Complete step by step answer:
>The structure of benzoic acid is as follows.

>The benzoic acid is soluble in water and benzene also.
>The molecular weight of benzoic acid is 122, but the observed molecular weight is 242.
>The observed molecular weight is double the expected molecular weight.
>This indicates that an association of benzoic acid in benzene solution into dimers.
>Therefore the Van’t Hoff factor of benzoic acid in benzene is
$$\begin{array}{rl}& \text{Van }{}^{\prime }\text{ t Hoff factor i=}{\displaystyle \frac{\text{n (Observed)}}{\text{n (Theoretical) }}}\\ & \text{ = }{\displaystyle \frac{1}{2}}=0.5\end{array}$$
>The Van’t Hoff factor for benzoic acid in benzene is 0.5.

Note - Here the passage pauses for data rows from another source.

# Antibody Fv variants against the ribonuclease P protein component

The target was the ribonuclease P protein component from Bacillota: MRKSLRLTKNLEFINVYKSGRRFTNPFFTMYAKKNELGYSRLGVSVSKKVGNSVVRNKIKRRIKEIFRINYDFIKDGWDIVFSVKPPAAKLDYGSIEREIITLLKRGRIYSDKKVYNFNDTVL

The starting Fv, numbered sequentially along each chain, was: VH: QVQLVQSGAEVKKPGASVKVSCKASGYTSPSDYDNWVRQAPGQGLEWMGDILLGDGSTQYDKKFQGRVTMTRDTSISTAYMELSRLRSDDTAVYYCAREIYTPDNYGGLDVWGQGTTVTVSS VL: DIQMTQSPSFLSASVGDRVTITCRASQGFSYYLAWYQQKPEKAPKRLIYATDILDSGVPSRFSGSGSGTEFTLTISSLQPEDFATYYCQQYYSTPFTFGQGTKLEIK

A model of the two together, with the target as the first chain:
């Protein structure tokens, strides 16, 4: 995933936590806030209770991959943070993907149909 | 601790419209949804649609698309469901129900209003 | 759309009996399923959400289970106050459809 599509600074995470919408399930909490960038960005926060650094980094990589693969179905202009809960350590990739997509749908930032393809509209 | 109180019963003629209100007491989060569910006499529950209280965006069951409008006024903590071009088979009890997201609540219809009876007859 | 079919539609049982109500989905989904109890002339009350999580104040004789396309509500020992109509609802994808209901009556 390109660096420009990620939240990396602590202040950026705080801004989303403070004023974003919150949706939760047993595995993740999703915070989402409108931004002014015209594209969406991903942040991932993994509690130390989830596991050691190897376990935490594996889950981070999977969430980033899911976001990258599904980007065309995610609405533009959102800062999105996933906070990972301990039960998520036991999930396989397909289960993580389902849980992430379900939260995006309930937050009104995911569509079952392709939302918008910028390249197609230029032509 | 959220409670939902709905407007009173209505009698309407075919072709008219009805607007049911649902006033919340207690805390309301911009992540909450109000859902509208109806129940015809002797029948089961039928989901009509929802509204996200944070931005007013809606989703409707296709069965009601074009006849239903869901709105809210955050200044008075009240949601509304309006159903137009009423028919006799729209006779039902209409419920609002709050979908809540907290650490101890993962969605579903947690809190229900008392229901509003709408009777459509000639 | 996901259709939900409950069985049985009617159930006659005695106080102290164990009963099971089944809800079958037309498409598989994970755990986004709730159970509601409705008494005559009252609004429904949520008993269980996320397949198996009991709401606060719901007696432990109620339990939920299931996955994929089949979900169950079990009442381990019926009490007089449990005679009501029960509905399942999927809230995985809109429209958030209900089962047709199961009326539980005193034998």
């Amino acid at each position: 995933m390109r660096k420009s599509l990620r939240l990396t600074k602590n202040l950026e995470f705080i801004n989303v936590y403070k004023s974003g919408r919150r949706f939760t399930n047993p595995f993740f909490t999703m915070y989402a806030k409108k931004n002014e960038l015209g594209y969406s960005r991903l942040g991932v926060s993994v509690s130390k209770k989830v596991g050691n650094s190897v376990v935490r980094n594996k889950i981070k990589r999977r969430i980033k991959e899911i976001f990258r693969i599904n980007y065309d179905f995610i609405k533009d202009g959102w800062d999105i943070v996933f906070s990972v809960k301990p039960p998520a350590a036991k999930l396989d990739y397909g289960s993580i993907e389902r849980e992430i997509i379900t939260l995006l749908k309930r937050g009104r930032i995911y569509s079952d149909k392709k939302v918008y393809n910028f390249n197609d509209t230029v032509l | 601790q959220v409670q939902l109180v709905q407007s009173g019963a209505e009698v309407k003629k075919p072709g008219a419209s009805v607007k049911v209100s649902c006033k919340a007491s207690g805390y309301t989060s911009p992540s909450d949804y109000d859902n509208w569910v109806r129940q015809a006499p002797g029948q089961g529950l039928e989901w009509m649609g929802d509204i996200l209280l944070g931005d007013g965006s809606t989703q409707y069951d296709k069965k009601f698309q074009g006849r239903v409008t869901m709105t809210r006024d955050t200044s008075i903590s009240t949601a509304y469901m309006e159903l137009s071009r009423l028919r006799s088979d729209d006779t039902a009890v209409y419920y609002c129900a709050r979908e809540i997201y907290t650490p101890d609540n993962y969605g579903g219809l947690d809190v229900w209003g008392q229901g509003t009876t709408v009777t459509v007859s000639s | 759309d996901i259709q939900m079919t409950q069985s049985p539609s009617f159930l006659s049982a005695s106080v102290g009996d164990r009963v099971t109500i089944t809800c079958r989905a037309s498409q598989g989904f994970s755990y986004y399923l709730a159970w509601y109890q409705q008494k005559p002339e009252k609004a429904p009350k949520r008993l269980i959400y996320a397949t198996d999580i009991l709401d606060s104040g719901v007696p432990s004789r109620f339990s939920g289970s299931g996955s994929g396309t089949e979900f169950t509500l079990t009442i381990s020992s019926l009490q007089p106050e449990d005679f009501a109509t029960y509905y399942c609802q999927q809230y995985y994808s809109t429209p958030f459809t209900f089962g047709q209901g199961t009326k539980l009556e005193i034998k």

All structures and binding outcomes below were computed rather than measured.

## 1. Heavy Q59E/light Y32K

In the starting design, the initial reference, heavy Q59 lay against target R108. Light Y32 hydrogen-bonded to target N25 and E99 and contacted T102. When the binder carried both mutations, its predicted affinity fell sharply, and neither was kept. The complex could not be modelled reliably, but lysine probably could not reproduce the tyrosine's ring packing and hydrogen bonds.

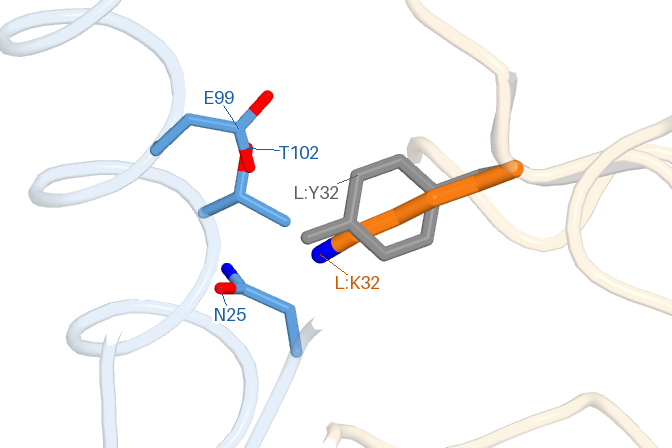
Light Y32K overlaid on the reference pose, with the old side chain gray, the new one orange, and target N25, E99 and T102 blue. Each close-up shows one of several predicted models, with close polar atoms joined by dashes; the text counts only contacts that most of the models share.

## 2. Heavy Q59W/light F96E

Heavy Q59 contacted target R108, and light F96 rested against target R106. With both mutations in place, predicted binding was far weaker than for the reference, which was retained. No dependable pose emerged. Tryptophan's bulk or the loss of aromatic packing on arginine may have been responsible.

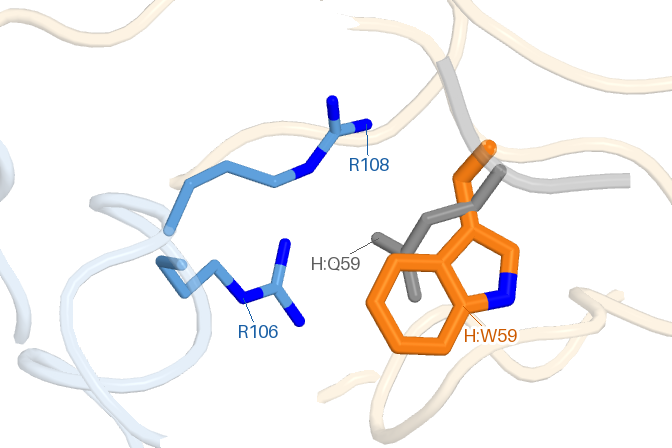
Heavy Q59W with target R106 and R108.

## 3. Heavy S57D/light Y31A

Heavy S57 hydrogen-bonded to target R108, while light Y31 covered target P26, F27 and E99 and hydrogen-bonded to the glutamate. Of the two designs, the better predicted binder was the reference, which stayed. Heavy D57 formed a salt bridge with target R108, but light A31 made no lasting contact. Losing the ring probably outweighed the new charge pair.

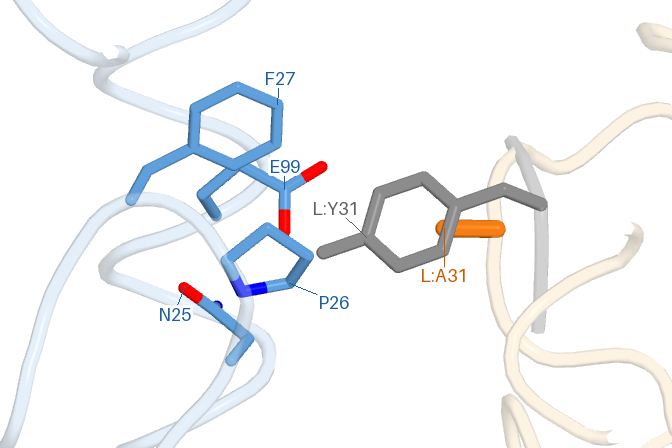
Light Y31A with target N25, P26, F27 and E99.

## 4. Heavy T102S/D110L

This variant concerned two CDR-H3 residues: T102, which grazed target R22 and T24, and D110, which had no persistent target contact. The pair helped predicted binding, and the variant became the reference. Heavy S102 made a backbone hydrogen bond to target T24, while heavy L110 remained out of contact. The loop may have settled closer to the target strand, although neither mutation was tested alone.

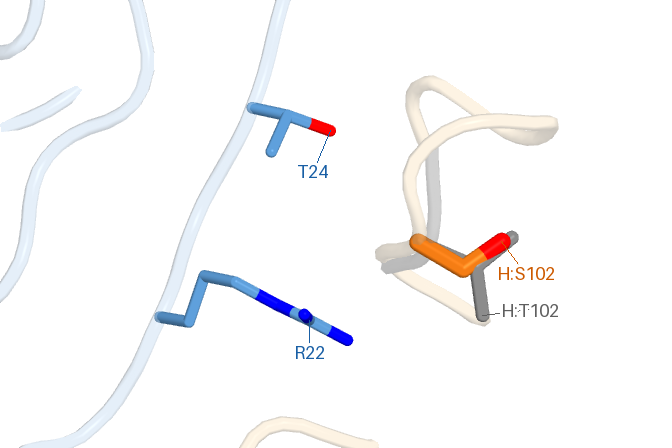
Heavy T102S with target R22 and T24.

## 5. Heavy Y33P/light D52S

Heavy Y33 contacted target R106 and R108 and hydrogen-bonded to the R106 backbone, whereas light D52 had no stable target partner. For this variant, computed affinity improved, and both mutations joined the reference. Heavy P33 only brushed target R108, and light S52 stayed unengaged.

So, the correct option is C.

Additional information:
>Benzoic acid is most regularly found in industries to manufacture a wide variety of products like perfumes, dyes, and as an insect repellent.
>Benzoic acid is available naturally in many plants and is involved in the biosynthesis of several secondary metabolites.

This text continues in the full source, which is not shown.